The London-based human rights group said abuses had surged since the military overthrew the country’s first elected president Mohamed Morsi in 2013 and unleashed a crackdown on both political Islamist and secular dissidents.
Relatives of detained prisoners, who claim their loved ones have been forcibly disappeared, protest and demand the release of their relatives in May in front of the Journalist’s Syndicate building, in Cairo.
Children were among those being kept at undisclosed locations for up to several months at a time “to intimidate opponents and wipe out peaceful dissent”, the report said.
Amnesty’s report features the detailed cases of 17 people subjected to enforced disappearance, who were held incommunicado for periods ranging between several days to seven months, cut off from the outside world and denied access to their lawyers or families or any independent judicial oversight.
Mazen Mohamed Abdallah, 14, was subjected to enforced disappearance last September and suffered horrific abuse, including being repeatedly raped with a wooden stick in order to force him to “memorise” a false confession.
Aser Mohamed, 14, was beaten, given electric shocks all over his body and suspended from his limbs in order to extract a false confession when he was forcibly disappeared for 34 days in January in National Security Agency offices in the 6th of October district of Greater Cairo.
The rights organization charged that Egyptian prosecutors were complicit in the practice by failing to investigate abuses and basing charges on confessions extracted under torture. The government has denied any kidnappings have taken place while the foreign ministry said in a statement Amnesty International reports are biased and politically-motivated. He said the ministry had looked into all suspected cases.
The National Council for Human Rights, the country’s official human rights watchdog, said on July 3 it had raised 266 cases of enforced disappearances with the interior ministry between April 2015 and the end of March.
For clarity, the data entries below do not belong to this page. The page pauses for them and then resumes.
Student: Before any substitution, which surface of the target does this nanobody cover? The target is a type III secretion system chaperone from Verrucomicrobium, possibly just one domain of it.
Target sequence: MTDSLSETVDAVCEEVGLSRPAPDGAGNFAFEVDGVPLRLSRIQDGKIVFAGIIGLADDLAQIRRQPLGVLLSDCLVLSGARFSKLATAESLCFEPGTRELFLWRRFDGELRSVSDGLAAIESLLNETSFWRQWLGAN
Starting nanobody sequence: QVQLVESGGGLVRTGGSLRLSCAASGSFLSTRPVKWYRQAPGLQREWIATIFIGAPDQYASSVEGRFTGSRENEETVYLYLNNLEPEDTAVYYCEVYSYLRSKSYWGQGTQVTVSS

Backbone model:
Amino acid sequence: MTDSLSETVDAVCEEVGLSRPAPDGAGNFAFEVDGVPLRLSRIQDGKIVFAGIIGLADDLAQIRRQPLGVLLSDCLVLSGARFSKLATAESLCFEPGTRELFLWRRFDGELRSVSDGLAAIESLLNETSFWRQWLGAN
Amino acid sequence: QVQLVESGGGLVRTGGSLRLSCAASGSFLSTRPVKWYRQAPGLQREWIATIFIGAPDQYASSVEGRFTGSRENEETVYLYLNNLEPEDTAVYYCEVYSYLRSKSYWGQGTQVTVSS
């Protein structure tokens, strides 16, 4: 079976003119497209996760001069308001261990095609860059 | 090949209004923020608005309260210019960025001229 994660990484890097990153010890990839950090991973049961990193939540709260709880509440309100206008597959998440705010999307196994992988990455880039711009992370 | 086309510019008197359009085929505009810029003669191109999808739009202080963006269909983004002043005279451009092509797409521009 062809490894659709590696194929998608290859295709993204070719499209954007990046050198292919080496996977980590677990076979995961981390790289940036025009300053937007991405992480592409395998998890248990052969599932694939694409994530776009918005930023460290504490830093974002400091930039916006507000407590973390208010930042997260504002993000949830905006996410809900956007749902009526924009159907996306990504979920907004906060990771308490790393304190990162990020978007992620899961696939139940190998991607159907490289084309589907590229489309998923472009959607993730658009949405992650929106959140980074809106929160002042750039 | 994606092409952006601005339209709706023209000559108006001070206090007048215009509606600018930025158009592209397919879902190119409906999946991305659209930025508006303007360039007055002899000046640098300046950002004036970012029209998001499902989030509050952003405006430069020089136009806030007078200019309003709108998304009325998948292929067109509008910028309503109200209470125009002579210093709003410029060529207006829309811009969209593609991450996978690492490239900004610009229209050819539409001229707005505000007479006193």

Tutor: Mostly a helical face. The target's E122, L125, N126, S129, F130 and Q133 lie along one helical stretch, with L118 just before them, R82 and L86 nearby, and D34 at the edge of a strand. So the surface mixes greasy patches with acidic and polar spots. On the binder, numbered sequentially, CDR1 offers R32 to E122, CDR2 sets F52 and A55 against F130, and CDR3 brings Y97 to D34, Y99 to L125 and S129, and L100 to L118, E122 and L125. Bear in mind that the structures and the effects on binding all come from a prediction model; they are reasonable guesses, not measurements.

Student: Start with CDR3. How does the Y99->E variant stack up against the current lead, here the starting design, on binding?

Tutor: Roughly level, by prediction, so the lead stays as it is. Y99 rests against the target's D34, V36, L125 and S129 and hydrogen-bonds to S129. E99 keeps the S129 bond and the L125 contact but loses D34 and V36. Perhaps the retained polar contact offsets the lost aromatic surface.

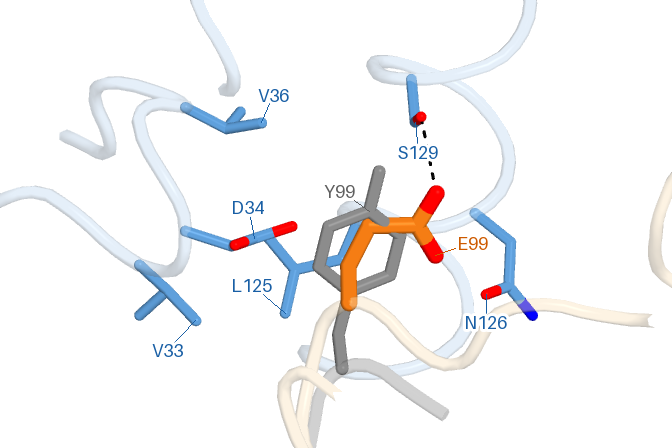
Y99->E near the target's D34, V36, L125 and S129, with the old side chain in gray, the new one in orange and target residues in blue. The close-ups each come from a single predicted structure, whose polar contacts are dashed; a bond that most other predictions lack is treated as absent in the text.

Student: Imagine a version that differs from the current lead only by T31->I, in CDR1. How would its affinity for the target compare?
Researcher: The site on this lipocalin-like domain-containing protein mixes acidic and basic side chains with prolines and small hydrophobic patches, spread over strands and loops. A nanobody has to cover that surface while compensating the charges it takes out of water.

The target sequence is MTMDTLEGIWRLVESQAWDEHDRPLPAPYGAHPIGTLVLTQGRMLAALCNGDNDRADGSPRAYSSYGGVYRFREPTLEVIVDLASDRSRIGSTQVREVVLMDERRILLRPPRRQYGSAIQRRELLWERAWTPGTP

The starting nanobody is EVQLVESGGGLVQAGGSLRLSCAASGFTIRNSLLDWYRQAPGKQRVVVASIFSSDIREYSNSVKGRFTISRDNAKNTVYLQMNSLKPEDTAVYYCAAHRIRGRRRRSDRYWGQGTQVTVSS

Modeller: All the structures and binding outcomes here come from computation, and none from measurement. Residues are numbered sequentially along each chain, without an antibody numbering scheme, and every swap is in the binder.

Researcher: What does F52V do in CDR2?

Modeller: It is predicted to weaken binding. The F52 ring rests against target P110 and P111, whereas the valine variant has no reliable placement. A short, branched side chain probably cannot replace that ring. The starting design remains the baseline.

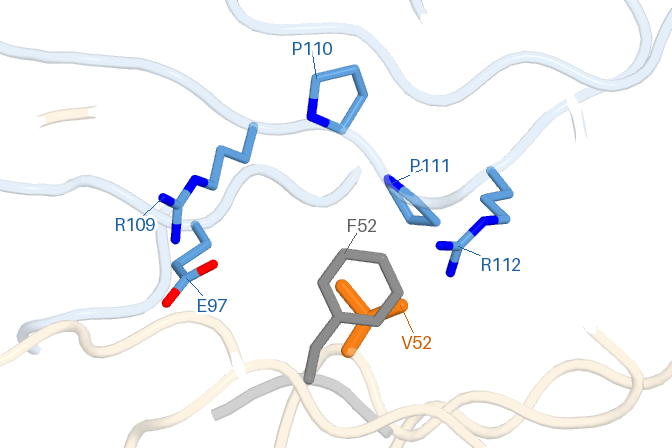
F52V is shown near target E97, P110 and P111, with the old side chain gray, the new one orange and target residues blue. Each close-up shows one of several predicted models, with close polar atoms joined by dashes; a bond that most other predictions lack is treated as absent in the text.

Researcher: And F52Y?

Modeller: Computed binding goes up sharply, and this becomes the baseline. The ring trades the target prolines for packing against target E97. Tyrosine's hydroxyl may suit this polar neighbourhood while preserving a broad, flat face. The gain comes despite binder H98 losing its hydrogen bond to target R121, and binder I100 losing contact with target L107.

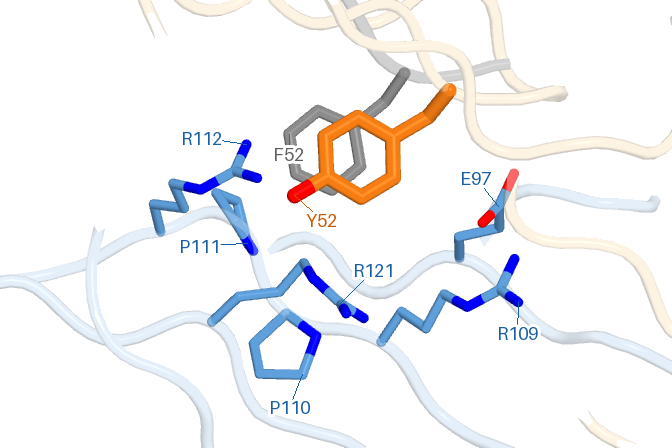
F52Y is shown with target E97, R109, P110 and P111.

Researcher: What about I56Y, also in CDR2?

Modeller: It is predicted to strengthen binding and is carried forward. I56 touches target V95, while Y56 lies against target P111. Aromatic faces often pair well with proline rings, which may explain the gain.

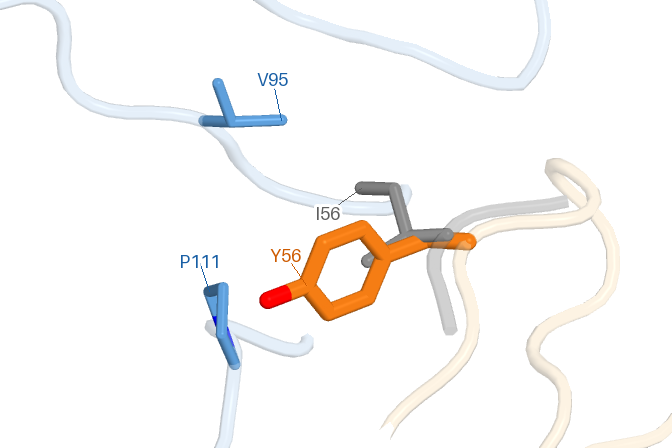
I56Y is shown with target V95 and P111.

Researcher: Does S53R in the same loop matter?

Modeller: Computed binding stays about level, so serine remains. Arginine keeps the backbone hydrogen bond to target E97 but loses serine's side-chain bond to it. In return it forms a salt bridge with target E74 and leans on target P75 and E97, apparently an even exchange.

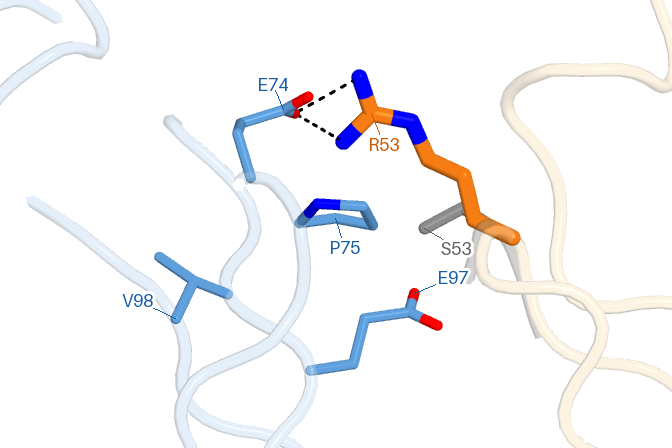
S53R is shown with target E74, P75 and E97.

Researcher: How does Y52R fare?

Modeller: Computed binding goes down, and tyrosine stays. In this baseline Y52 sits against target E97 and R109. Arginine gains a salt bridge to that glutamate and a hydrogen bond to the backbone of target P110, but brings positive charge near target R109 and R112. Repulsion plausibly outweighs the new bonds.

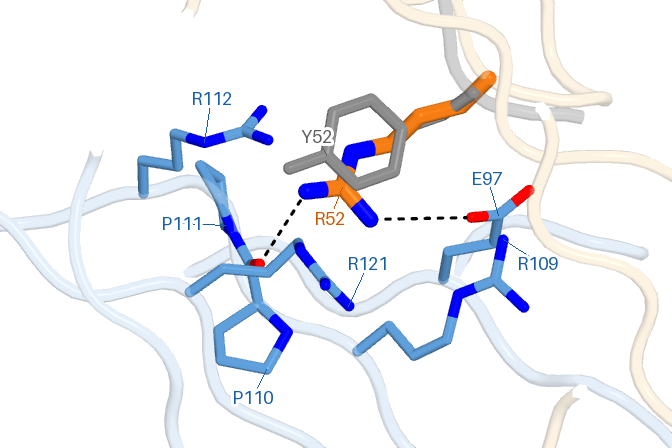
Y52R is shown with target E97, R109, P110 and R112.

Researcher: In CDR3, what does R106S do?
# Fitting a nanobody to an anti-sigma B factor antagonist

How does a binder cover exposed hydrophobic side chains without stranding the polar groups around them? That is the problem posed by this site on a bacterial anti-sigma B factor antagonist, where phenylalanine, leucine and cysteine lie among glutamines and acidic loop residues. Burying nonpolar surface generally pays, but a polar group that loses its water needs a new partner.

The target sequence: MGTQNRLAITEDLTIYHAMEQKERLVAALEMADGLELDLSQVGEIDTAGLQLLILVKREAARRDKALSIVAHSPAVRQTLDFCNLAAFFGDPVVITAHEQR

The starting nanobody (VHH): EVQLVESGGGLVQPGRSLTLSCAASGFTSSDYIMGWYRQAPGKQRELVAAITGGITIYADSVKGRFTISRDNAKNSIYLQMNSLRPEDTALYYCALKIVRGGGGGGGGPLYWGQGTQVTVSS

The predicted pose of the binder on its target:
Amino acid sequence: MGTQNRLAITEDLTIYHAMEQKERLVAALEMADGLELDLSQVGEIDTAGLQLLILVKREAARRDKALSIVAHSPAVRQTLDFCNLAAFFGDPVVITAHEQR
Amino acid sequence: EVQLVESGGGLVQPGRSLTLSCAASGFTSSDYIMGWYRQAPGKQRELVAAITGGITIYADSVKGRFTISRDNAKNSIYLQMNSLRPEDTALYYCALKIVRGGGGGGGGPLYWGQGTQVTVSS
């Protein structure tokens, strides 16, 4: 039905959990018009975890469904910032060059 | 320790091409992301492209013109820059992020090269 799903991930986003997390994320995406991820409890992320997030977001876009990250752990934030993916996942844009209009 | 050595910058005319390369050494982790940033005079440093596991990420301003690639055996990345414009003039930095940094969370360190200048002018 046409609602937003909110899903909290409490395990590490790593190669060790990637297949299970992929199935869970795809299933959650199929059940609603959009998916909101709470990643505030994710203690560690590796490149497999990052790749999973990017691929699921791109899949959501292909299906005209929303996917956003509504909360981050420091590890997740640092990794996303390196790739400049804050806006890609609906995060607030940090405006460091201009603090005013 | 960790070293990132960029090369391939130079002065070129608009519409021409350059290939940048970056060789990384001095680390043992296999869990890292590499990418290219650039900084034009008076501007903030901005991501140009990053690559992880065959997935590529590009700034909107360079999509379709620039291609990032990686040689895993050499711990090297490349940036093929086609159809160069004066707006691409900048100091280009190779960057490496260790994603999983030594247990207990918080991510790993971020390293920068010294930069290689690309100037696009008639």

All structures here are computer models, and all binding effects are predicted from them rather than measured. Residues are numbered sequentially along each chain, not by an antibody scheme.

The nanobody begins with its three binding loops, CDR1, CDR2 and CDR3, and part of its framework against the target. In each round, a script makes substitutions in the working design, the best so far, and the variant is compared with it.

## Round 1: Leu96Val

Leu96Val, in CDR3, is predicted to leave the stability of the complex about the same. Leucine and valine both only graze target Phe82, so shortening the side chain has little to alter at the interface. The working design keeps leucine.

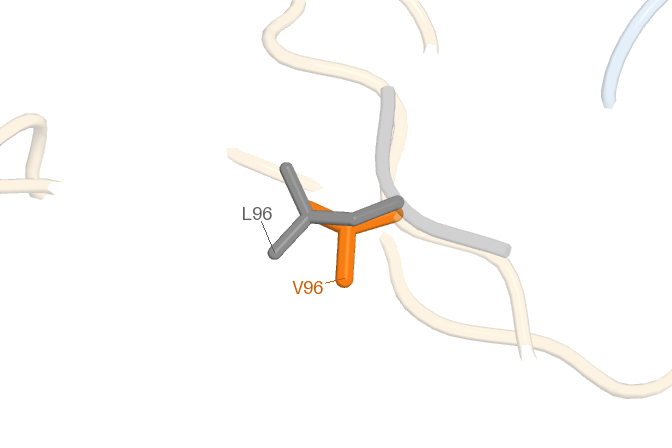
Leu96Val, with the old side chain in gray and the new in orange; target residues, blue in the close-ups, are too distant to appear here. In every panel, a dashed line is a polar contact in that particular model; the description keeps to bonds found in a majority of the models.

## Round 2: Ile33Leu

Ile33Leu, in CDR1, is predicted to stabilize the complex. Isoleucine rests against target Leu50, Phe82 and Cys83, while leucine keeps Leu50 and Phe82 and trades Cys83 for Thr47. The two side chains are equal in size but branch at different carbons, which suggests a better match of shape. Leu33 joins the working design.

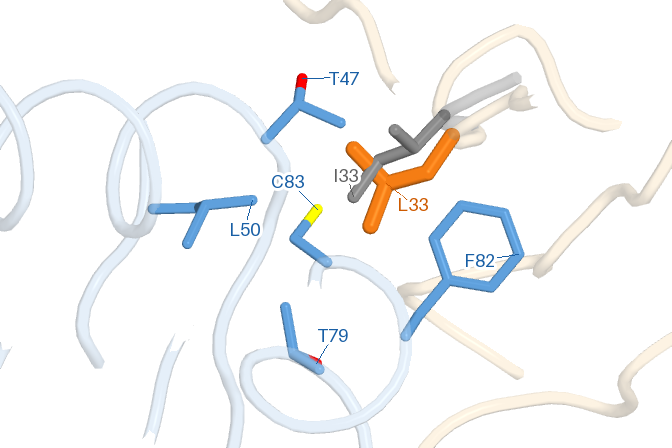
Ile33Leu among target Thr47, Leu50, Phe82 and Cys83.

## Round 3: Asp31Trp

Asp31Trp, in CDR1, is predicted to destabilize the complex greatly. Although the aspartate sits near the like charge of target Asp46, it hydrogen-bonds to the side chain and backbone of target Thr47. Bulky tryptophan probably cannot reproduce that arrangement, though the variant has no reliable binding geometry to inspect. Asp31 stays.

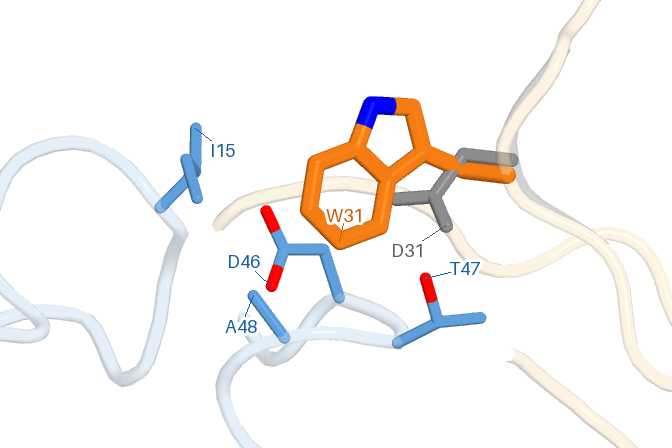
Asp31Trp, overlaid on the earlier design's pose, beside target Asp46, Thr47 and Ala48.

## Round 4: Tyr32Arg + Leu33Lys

As Leila points out, there have been regular disappearances like this in Egypt for more than a year now – and they appear created to scare government opponents.
Amnesty also criticised European governments and the USA, saying they “blindly supply security and police equipment to Egypt”, and “have appeared overly reluctant to criticise the deteriorating human rights conditions in Egypt”.
An worldwide rights group says Egyptian security authorities are using enforced disappearce as a tool to stifle dissent.
“Any objective reader can tell instantly that the organisation’s reports depend on sources that reflect the opinion of one side and people that are in a state of hostility towards the Egyptian government”.